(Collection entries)

--- START ---

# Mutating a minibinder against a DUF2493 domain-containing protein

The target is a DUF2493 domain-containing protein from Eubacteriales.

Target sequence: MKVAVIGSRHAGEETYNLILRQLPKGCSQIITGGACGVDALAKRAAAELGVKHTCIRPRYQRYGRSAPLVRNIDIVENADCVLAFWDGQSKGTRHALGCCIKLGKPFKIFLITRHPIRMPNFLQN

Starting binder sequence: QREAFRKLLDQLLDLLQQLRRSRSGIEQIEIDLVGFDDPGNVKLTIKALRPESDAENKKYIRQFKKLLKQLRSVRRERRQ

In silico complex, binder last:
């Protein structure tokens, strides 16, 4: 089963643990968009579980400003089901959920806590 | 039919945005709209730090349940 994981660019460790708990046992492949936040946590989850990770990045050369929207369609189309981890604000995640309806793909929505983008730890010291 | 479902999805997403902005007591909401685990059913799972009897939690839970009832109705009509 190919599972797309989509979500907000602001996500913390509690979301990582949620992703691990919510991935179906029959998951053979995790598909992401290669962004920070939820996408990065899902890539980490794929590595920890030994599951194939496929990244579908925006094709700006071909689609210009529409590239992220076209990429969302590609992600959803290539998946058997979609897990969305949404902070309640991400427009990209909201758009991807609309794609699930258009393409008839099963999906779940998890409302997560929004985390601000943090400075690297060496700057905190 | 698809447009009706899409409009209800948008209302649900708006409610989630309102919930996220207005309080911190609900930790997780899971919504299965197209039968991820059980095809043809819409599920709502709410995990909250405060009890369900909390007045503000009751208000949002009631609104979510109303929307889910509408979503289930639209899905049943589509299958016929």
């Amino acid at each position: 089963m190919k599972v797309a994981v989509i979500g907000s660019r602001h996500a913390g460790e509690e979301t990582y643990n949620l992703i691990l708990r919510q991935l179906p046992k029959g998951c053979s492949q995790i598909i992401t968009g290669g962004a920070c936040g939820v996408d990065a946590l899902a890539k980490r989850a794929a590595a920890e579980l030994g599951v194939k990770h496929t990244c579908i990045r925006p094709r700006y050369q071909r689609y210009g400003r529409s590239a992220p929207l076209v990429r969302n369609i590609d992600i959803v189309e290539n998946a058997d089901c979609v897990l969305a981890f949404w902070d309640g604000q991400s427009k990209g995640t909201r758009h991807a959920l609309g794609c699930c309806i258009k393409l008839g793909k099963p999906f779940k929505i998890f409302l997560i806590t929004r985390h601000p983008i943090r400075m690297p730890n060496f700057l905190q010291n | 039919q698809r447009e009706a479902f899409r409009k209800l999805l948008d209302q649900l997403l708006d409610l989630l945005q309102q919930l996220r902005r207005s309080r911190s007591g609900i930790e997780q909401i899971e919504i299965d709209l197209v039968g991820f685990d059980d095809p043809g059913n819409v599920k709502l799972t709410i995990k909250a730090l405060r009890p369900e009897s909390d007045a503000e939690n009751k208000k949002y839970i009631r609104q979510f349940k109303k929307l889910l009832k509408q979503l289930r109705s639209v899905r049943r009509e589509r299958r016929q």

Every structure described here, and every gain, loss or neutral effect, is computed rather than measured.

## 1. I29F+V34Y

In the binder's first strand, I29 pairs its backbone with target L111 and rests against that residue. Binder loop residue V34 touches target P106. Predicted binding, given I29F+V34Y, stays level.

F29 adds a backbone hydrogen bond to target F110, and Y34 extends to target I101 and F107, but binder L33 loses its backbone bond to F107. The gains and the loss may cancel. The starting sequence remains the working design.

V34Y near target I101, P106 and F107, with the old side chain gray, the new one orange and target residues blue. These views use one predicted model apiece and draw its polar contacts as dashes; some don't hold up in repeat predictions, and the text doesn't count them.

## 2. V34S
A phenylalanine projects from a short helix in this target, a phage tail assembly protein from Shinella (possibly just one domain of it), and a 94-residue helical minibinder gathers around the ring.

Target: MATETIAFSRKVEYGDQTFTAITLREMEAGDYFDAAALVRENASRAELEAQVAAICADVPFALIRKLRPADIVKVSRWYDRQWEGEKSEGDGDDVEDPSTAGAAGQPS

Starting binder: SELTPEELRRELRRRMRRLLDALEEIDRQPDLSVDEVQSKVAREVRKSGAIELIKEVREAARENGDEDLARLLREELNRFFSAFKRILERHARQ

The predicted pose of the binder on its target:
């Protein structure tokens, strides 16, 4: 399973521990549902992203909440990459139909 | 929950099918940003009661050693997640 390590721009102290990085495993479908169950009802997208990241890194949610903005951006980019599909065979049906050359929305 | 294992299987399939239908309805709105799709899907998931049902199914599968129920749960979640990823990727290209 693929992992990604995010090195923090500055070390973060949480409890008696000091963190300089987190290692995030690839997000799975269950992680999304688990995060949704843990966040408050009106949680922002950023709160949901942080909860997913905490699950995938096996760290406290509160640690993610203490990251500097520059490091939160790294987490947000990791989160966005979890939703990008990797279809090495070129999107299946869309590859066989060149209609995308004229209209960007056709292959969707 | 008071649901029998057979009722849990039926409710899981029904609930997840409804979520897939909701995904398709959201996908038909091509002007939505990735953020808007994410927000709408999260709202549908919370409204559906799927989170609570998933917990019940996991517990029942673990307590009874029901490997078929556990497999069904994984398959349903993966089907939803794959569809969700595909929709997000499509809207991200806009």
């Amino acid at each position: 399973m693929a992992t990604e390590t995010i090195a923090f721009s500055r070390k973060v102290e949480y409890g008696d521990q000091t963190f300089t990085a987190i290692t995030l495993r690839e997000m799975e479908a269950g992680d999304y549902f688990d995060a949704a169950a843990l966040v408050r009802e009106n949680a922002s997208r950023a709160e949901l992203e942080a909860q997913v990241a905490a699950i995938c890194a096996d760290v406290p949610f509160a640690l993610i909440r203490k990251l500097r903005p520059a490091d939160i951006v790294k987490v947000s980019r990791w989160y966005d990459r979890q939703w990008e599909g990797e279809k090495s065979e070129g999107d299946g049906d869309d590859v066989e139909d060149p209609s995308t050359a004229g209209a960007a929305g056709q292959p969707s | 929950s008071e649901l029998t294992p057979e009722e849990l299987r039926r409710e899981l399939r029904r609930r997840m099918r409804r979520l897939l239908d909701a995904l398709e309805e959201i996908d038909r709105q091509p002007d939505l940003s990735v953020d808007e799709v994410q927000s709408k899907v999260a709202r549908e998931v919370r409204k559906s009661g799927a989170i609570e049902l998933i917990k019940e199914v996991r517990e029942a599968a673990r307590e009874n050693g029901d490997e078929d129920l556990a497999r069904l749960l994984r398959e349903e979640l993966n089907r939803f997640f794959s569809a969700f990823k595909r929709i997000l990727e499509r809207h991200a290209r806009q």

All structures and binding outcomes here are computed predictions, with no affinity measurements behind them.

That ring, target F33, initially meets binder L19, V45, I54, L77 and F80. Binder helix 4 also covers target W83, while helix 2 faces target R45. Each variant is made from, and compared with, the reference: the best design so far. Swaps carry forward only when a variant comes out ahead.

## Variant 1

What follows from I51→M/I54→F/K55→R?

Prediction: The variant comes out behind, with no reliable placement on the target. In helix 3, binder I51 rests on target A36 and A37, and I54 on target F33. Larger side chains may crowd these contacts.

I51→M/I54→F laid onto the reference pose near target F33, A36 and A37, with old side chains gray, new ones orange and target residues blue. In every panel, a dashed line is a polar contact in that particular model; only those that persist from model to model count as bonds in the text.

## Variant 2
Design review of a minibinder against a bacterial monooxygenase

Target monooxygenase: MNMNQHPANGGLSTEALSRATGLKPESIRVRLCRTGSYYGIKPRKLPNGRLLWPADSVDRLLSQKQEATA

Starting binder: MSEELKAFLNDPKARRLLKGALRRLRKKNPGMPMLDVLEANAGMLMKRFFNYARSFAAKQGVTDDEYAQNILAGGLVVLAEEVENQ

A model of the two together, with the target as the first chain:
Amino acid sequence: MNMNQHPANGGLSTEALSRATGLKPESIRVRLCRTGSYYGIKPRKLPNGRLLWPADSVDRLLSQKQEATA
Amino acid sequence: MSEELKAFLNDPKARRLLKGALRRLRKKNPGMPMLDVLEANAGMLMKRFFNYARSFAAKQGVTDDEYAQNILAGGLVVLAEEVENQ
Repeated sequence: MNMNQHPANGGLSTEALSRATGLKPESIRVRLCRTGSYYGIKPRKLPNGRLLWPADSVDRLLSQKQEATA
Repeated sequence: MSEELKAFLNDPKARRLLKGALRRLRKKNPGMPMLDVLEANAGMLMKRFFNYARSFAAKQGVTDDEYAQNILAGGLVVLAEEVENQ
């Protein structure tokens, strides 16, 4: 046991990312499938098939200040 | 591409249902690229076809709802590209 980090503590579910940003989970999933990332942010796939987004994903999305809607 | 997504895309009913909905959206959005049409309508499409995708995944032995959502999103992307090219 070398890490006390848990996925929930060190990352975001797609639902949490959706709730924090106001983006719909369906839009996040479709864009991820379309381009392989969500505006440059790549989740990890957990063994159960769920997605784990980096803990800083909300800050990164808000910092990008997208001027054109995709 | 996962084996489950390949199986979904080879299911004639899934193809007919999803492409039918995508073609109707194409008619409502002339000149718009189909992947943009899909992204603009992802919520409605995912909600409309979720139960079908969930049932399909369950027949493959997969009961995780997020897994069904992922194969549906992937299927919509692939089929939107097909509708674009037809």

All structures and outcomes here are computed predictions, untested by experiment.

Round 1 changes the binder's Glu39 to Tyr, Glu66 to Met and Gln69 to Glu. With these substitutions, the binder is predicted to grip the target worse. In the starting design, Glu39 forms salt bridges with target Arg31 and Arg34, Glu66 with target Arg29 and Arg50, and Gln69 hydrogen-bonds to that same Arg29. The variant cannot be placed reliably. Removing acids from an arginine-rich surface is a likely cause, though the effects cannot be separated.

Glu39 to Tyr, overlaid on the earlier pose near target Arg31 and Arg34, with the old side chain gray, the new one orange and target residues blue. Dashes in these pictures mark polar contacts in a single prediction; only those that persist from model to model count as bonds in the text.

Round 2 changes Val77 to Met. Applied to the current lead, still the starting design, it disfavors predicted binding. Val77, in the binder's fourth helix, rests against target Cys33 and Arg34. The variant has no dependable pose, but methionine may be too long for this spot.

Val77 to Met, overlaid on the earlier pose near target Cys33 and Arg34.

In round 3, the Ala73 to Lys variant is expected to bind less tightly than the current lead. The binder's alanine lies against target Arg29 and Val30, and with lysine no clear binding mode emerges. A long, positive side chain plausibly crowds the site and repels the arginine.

--- END ---

**Task goal:**
Tell how many lines in the data hold the string "every", giving the number by itself.

**Exercise answer:**
2